Millie helped me pass the hours during longer visits to The Gardens. It was the first time I had a friend to witness and understand the journey on a weekly basis. Having a witness became increasingly important to me, as small details of my mother’s disappearance became the notes of a dirge.
(She can no longer feed herself. She can’t cross a threshold from one room to another. She doesn’t recognize herself in the mirror. She’s losing more names of common objects: a shoe, a pencil, a dog, a napkin, the sun, a cactus, a kiss.)
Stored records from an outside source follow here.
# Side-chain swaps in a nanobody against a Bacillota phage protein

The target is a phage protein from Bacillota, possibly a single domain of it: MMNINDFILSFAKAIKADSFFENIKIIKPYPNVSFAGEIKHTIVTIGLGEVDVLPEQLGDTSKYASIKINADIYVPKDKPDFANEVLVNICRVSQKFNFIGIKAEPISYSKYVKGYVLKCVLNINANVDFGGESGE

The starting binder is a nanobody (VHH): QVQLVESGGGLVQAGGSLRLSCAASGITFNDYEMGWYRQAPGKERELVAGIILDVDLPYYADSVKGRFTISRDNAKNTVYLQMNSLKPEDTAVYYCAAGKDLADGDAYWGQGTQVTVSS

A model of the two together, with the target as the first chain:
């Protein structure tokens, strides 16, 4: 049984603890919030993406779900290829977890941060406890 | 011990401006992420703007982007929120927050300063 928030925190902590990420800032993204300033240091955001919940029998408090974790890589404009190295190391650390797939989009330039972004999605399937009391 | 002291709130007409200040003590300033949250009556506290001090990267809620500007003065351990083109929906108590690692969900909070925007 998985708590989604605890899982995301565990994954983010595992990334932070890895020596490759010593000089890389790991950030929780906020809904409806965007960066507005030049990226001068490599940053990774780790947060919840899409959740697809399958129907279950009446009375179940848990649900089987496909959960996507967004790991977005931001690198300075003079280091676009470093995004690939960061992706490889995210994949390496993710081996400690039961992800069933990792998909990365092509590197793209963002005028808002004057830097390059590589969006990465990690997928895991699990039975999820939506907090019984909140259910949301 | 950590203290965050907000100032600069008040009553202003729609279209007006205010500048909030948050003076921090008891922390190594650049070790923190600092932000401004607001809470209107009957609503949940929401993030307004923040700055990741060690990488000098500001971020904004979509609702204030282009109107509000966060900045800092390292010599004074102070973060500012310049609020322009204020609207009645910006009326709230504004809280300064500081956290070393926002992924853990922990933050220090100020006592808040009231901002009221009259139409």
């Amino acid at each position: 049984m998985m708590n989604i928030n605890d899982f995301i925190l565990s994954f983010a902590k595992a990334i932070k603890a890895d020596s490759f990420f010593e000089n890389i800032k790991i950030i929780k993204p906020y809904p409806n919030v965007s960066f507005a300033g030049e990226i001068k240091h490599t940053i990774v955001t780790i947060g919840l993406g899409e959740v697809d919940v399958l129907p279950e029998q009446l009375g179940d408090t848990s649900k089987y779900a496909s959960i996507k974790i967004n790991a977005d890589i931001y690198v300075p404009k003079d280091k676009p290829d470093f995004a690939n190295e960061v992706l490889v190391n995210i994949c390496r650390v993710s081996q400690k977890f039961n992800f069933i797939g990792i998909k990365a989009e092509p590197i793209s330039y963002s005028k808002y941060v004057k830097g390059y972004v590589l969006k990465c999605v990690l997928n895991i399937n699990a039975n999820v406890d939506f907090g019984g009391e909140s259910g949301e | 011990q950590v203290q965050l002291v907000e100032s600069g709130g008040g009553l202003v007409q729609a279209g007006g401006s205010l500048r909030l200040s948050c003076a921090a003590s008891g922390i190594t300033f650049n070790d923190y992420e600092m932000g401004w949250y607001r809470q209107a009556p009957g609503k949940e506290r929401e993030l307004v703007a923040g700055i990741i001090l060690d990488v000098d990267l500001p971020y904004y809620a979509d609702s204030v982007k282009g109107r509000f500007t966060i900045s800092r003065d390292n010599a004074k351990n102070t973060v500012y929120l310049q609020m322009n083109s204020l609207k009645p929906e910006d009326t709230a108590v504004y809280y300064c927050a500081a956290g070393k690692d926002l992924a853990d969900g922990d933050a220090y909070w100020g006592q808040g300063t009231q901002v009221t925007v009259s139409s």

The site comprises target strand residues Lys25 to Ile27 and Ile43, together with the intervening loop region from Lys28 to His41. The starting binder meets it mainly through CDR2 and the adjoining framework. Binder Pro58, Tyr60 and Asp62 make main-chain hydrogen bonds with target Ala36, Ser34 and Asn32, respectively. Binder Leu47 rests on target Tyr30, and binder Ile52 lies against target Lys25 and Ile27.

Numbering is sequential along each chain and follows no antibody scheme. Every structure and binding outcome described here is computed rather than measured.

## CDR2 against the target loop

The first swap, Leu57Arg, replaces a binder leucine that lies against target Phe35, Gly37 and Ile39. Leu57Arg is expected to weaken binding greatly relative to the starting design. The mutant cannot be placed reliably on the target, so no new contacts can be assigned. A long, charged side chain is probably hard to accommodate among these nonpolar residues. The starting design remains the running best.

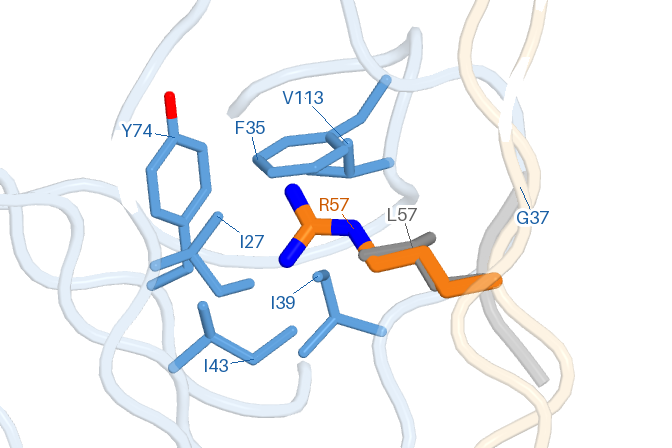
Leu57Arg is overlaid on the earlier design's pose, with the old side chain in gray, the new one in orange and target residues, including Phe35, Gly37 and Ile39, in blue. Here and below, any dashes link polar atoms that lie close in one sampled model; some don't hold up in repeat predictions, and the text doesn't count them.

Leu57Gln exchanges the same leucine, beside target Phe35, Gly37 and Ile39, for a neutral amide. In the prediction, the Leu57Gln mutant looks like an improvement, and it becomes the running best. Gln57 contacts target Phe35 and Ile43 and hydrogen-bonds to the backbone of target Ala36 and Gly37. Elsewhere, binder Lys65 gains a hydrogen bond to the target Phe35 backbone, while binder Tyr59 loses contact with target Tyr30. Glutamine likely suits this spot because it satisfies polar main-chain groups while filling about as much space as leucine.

Millie and I had few things in common: we were both recently separated from our husbands; we were moms to teenagers, and we were our mothers’ only daughters. Millie was great about bringing snacks and wine, and usually had one of her adult kids along with her. We’d get a little tipsy and laugh through our tears. We’d watch a Bogart-Hepburn movie with our moms in the common room, shushing the residents who snored too loudly.
Millie’s mother, Heidi, 92, a former pianist from Austria, moved about with a walker. On talent night, she sang a beautiful operatic song, accompanied on piano. Millie liked my mom, and because of her flexible schedule, was able to visit during the week at odd hours. She acted as my spy and part-time confidant, reporting on the questionable aides.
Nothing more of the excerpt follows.